博徒の作品情報・感想・評価

「博徒」に投稿された感想・評価

襲名や手打ちの儀式がキチンと(たぶん)描かれていて、ドスを抜いたときのケンカが本当にケンカみたいで(剣豪のチャンバラみたいじゃなくて)、つまり、リアルで良い。悲哀とか苦悩とか哀愁とか孤独とか自己犠牲とか忍耐とか苦渋とか、心情が迫ってくる感じはやや弱いが、それなりに楽しめる。
世にも不思議な任侠映画の世界

どうしてこのようなヤクザ映画が作られ量産されていったのか
一体誰が喜んで見ていたのか
今見るとなんとも不思議な話です

かなり詳細な調査に基づいていると思われ
賭博シーンや儀礼はとても細かく描写されています

人生劇場飛車角のような今見ても面白い劇的展開はありません
娯楽的な楽しみも薄いです
ヤクザの世界を覗き込んだ見世物小屋的な楽しみはあるかもしれません
風俗資料的な価値はあるでしょう

1960年代当時はある程度リアルな感覚があったのかもしれません
当時量産されていた時代劇よりはリアルだったのかも

賭博は国家が厳しく規制し、こういう世界は無くなってしまいました
警察が取り締まりを強化したのがこの映画が公開された1964年でした
今手本引きを理解できる人ははたしてどれ位いるのでしょう

パチンコ業界の裏の世界
これから解禁されるカジノの裏の世界
こういったものが今作られたら…
似たような感覚になるのかもしれません
シュウ

シュウの感想・評価

3.6
敵役の天地茂も、彼は彼で世の中を良くしようとするが、鶴田浩二と方向性が違う為、敵となる。
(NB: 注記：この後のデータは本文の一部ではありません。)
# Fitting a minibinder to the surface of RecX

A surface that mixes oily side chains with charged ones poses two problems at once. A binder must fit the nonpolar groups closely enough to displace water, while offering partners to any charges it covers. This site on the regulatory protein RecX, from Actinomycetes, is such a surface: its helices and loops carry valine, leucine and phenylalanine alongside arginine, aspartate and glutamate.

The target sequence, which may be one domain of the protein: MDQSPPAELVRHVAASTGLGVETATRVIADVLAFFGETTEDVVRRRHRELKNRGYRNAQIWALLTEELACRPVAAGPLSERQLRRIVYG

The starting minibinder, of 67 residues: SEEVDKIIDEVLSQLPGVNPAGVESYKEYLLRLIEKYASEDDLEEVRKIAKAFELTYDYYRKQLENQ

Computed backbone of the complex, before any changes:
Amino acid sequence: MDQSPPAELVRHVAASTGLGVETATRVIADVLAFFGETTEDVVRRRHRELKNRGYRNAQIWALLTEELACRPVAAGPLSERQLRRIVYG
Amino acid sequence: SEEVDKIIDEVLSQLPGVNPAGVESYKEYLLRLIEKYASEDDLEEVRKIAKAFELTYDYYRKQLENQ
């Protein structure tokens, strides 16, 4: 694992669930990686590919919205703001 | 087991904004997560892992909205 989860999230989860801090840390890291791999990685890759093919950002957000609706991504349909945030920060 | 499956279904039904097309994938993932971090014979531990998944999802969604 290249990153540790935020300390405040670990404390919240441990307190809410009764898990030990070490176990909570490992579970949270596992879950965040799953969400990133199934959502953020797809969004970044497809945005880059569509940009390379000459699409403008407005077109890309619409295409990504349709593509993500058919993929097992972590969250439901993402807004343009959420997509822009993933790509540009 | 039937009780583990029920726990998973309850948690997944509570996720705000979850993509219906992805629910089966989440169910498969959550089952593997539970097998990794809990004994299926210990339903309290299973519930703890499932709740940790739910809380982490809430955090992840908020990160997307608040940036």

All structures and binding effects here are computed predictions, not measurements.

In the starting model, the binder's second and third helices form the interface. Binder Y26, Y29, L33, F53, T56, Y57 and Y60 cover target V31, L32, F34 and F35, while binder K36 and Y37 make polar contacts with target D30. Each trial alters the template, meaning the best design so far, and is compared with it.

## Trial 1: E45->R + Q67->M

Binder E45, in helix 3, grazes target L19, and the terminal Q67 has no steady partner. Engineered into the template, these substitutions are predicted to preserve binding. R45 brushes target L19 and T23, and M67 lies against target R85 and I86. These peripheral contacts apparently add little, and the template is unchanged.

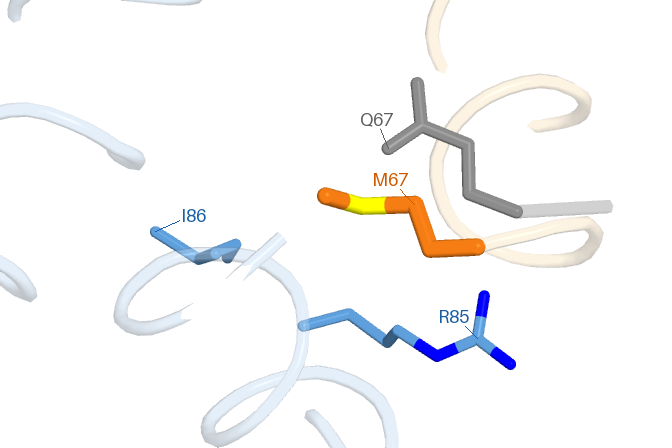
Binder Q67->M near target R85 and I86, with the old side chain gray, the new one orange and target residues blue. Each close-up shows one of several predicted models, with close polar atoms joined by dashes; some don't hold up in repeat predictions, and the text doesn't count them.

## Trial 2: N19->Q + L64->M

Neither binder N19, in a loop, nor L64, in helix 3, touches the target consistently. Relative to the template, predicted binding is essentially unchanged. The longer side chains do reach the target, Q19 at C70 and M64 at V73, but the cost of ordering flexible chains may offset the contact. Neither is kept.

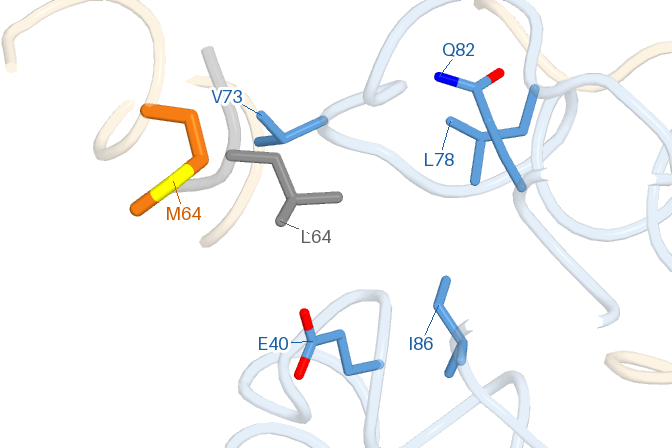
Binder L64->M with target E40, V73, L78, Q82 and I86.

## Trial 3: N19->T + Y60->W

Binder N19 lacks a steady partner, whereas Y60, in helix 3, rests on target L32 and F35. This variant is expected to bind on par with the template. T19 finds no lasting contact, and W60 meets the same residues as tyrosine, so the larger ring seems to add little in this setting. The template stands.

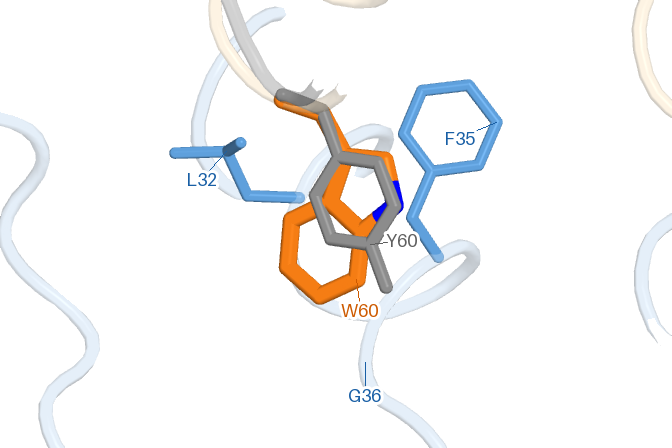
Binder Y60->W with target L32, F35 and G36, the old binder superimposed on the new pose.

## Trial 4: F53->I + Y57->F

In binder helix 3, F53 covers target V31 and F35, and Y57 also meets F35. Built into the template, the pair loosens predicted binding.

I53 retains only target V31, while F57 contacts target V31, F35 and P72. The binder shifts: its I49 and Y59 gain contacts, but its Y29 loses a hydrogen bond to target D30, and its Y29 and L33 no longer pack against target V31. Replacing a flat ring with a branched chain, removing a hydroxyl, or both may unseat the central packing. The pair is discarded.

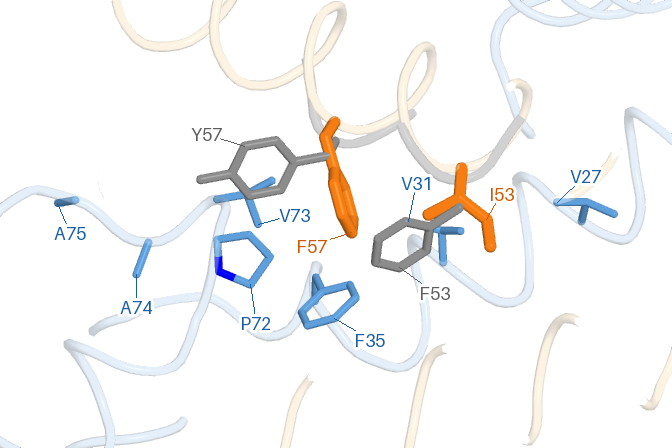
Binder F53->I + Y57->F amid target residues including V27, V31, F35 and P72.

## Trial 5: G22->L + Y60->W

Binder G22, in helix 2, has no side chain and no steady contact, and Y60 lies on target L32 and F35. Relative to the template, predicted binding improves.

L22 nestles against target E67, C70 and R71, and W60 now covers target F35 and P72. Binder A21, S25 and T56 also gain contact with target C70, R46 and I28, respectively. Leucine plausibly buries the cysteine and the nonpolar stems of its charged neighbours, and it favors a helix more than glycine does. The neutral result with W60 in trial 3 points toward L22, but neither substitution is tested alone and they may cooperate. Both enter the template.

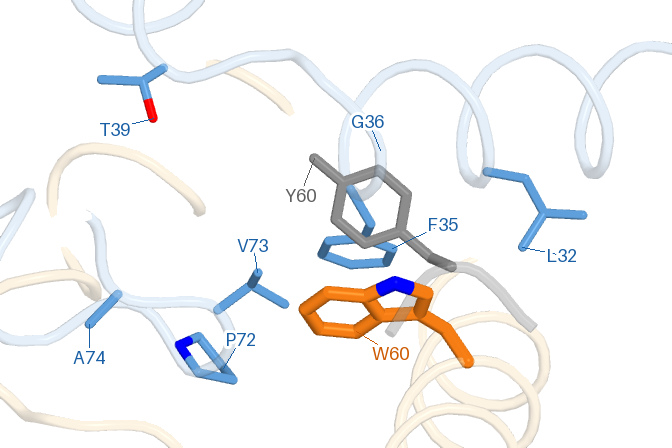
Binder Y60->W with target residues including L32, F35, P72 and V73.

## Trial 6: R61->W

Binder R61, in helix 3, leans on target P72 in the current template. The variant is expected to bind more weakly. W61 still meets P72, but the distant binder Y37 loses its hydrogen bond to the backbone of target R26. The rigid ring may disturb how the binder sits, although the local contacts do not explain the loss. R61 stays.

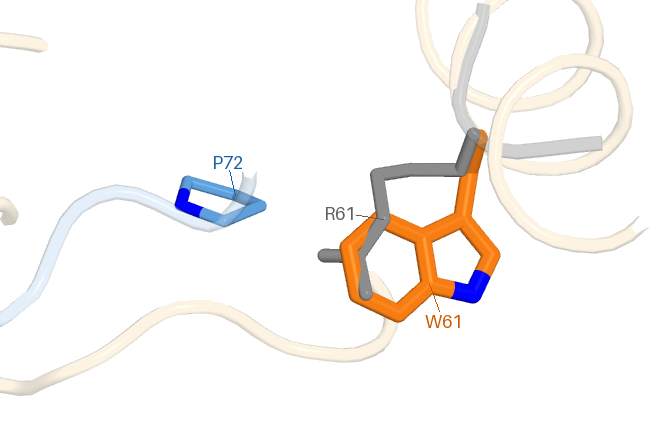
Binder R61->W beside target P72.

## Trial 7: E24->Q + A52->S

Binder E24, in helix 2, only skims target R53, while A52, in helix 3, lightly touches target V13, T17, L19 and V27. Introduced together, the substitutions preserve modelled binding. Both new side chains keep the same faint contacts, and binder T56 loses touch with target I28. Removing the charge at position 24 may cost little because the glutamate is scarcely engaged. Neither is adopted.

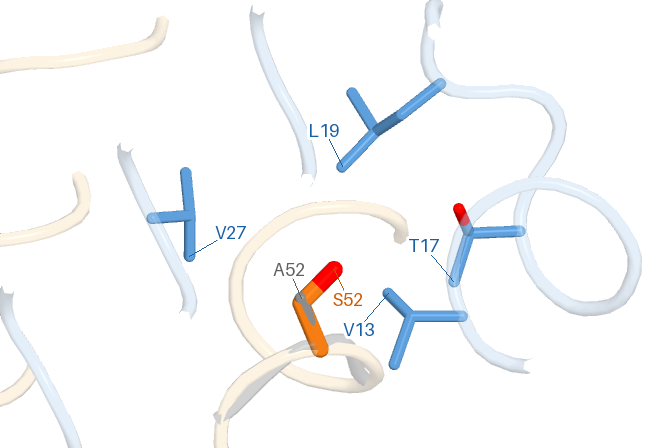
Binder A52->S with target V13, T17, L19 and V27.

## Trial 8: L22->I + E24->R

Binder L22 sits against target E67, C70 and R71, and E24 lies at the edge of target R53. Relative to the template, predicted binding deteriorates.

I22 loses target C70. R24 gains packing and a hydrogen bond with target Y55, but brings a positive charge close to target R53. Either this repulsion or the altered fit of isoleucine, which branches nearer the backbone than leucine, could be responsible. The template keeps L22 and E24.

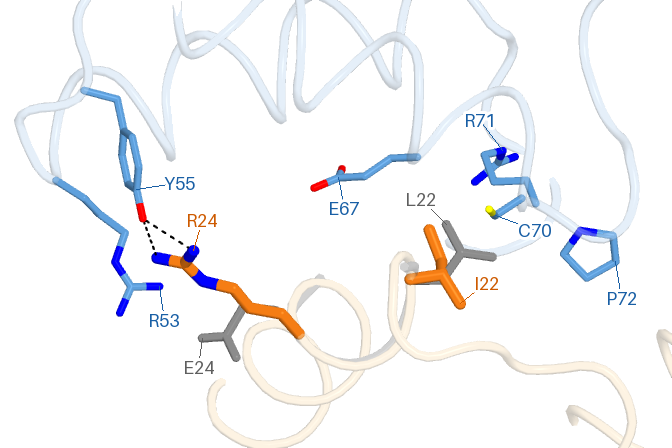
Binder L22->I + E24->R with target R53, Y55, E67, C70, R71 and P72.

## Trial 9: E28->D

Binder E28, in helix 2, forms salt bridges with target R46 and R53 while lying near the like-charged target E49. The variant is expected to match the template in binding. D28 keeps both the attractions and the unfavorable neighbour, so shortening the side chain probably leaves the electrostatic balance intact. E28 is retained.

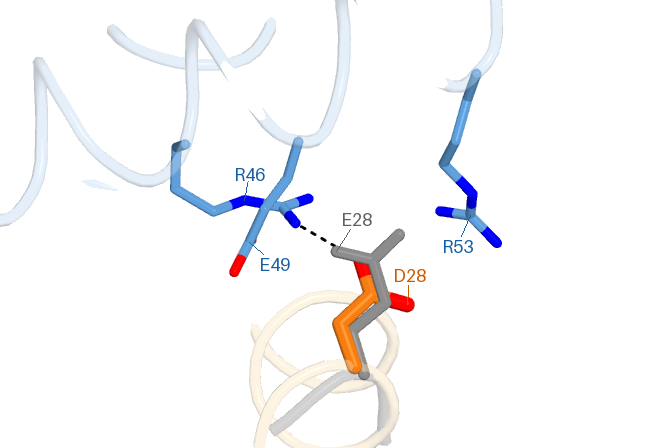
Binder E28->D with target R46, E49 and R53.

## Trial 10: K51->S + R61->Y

西成区、阿倍野あたりの鉄道問題といえば、今の大阪環状線の原型だろうか?

地元ではないが、大阪府民として、歴史的に興味が持てた。

鶴田浩二のような親分の元で働けたらいいなぁ。
とも

ともの感想・評価

4.0
2年ぶりに鑑賞。
天知茂、いうほど悪者じゃないのでは?
貧民窟取り壊しの件にしろ、遠藤太津朗にしろ…
おカミも皮肉るし、新しい博徒の形を作ろうとしてるように感じる。
ラストの殴り込み、ふんどしいっちょにサラシを巻いて、日本刀でブチ斬りまくる!
この迫力、劇場で観たい!
鶴田浩二と南田洋子の掛け合いも好き、松方弘樹のかき氷のくだりがたまらん!藤純子もかわいいなぁ…!
女郎屋のセットが次郎長三国志でおせんちゃん♡が働いてる飲み屋と同じに見えて、関東綱五郎と結ばれるのか…などと考えてしまった。